----- Data for this task -----

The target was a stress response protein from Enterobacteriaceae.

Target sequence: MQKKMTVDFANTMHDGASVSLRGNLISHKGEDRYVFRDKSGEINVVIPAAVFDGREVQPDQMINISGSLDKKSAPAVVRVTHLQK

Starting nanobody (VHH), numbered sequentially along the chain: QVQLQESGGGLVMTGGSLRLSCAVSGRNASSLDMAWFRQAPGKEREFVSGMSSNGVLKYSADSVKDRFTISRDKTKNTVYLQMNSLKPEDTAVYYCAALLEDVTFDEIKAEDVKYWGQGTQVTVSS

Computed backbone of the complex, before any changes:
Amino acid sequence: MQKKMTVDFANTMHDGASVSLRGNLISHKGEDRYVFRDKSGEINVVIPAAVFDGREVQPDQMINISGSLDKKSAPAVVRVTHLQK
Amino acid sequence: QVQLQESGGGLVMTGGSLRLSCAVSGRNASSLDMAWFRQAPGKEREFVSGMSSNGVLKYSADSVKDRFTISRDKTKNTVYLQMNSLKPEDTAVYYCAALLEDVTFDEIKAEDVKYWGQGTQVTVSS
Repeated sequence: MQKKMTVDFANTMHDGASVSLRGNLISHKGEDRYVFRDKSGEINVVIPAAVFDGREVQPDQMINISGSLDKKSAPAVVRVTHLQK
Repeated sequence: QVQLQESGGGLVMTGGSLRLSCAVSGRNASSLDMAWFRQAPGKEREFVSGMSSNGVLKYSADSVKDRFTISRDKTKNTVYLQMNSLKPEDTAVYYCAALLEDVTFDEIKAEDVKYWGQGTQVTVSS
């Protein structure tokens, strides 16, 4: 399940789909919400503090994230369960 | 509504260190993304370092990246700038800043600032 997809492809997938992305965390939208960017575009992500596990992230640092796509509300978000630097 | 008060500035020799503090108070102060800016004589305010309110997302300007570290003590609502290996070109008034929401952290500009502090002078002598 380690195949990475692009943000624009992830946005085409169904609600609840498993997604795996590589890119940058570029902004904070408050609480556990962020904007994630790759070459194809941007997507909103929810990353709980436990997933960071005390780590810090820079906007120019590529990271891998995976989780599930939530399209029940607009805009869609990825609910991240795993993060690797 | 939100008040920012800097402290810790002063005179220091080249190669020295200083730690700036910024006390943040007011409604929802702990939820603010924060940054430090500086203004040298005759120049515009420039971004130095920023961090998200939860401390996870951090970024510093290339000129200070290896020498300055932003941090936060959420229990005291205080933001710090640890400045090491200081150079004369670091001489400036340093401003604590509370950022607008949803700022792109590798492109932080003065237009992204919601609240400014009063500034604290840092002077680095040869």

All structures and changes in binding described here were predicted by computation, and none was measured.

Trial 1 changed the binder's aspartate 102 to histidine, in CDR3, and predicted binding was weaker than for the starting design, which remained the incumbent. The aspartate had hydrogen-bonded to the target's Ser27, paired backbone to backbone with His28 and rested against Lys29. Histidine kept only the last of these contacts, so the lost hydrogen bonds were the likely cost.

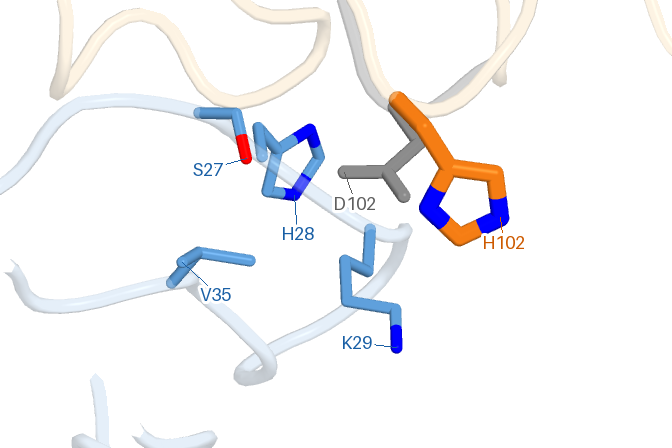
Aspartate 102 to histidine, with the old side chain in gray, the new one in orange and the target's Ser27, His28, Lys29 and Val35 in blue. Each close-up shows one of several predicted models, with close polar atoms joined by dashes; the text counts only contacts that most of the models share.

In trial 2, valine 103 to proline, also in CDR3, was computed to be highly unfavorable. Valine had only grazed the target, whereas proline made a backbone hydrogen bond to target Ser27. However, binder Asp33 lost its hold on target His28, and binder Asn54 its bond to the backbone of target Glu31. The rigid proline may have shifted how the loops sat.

-----

▶ [What is being asked]:
In your answer, set down the full listing word for word and include no pictures.

▶ [Answer section]:
The target was a stress response protein from Enterobacteriaceae.

Target sequence: MQKKMTVDFANTMHDGASVSLRGNLISHKGEDRYVFRDKSGEINVVIPAAVFDGREVQPDQMINISGSLDKKSAPAVVRVTHLQK

Starting nanobody (VHH), numbered sequentially along the chain: QVQLQESGGGLVMTGGSLRLSCAVSGRNASSLDMAWFRQAPGKEREFVSGMSSNGVLKYSADSVKDRFTISRDKTKNTVYLQMNSLKPEDTAVYYCAALLEDVTFDEIKAEDVKYWGQGTQVTVSS

Computed backbone of the complex, before any changes:
Amino acid sequence: MQKKMTVDFANTMHDGASVSLRGNLISHKGEDRYVFRDKSGEINVVIPAAVFDGREVQPDQMINISGSLDKKSAPAVVRVTHLQK
Amino acid sequence: QVQLQESGGGLVMTGGSLRLSCAVSGRNASSLDMAWFRQAPGKEREFVSGMSSNGVLKYSADSVKDRFTISRDKTKNTVYLQMNSLKPEDTAVYYCAALLEDVTFDEIKAEDVKYWGQGTQVTVSS
Repeated sequence: MQKKMTVDFANTMHDGASVSLRGNLISHKGEDRYVFRDKSGEINVVIPAAVFDGREVQPDQMINISGSLDKKSAPAVVRVTHLQK
Repeated sequence: QVQLQESGGGLVMTGGSLRLSCAVSGRNASSLDMAWFRQAPGKEREFVSGMSSNGVLKYSADSVKDRFTISRDKTKNTVYLQMNSLKPEDTAVYYCAALLEDVTFDEIKAEDVKYWGQGTQVTVSS
């Protein structure tokens, strides 16, 4: 399940789909919400503090994230369960 | 509504260190993304370092990246700038800043600032 997809492809997938992305965390939208960017575009992500596990992230640092796509509300978000630097 | 008060500035020799503090108070102060800016004589305010309110997302300007570290003590609502290996070109008034929401952290500009502090002078002598 380690195949990475692009943000624009992830946005085409169904609600609840498993997604795996590589890119940058570029902004904070408050609480556990962020904007994630790759070459194809941007997507909103929810990353709980436990997933960071005390780590810090820079906007120019590529990271891998995976989780599930939530399209029940607009805009869609990825609910991240795993993060690797 | 939100008040920012800097402290810790002063005179220091080249190669020295200083730690700036910024006390943040007011409604929802702990939820603010924060940054430090500086203004040298005759120049515009420039971004130095920023961090998200939860401390996870951090970024510093290339000129200070290896020498300055932003941090936060959420229990005291205080933001710090640890400045090491200081150079004369670091001489400036340093401003604590509370950022607008949803700022792109590798492109932080003065237009992204919601609240400014009063500034604290840092002077680095040869």

All structures and changes in binding described here were predicted by computation, and none was measured.

Trial 1 changed the binder's aspartate 102 to histidine, in CDR3, and predicted binding was weaker than for the starting design, which remained the incumbent. The aspartate had hydrogen-bonded to the target's Ser27, paired backbone to backbone with His28 and rested against Lys29. Histidine kept only the last of these contacts, so the lost hydrogen bonds were the likely cost.

Aspartate 102 to histidine, with the old side chain in gray, the new one in orange and the target's Ser27, His28, Lys29 and Val35 in blue. Each close-up shows one of several predicted models, with close polar atoms joined by dashes; the text counts only contacts that most of the models share.

In trial 2, valine 103 to proline, also in CDR3, was computed to be highly unfavorable. Valine had only grazed the target, whereas proline made a backbone hydrogen bond to target Ser27. However, binder Asp33 lost its hold on target His28, and binder Asn54 its bond to the backbone of target Glu31. The rigid proline may have shifted how the loops sat.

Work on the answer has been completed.